- What to do -
The lines to repeat are those below from the one containing "What does T57→Y in CDR2 do?" down to the one containing "It is disfavored", both included; reproduce them exactly and nothing else.

- Working data -
^^^^

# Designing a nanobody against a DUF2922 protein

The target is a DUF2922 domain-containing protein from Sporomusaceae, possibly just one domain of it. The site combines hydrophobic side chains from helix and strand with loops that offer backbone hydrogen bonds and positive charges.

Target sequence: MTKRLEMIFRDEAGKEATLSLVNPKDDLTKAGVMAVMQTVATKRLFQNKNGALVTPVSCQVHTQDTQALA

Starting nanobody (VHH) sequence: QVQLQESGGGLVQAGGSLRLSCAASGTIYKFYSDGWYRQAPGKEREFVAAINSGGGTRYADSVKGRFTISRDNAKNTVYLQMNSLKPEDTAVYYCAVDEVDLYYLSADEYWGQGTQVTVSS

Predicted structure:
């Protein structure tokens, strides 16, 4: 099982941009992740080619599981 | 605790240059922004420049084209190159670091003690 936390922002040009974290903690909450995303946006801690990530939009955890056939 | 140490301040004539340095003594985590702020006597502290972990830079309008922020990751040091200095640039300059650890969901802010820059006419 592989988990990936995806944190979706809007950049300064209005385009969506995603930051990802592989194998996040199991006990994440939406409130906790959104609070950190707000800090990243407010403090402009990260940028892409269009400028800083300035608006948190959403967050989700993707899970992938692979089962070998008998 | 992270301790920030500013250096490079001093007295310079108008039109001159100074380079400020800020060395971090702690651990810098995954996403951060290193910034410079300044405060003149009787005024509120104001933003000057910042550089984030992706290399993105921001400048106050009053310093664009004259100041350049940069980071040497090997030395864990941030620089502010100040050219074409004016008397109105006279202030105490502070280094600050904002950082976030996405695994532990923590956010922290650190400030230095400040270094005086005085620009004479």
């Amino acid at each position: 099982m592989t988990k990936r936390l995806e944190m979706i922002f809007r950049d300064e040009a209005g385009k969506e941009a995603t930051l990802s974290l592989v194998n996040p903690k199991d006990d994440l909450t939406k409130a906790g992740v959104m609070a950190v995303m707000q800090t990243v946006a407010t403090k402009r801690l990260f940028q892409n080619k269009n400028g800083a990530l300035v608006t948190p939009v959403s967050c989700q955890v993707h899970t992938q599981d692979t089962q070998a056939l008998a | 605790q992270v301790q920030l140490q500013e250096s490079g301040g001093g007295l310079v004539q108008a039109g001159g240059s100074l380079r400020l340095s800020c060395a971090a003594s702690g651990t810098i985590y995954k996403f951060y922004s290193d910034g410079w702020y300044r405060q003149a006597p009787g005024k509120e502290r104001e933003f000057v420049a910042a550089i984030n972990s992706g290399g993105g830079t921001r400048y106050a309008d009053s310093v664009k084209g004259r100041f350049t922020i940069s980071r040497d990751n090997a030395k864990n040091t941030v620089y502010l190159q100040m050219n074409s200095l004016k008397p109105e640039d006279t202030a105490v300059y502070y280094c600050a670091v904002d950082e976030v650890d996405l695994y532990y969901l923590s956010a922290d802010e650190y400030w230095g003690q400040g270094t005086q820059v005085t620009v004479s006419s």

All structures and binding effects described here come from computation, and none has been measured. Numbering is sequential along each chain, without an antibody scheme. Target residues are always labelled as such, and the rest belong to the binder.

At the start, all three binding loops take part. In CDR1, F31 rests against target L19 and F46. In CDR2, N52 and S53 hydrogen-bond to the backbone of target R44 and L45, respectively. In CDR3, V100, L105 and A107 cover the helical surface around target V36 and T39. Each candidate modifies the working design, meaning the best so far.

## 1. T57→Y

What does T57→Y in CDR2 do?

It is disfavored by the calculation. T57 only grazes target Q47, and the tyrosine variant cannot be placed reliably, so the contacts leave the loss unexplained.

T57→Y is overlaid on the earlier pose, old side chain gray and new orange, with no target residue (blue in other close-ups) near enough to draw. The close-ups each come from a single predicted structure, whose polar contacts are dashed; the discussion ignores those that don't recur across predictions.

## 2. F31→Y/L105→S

^^^^

- Answer to the exercise -
What does T57→Y in CDR2 do?

It is disfavored by the calculation. T57 only grazes target Q47, and the tyrosine variant cannot be placed reliably, so the contacts leave the loss unexplained.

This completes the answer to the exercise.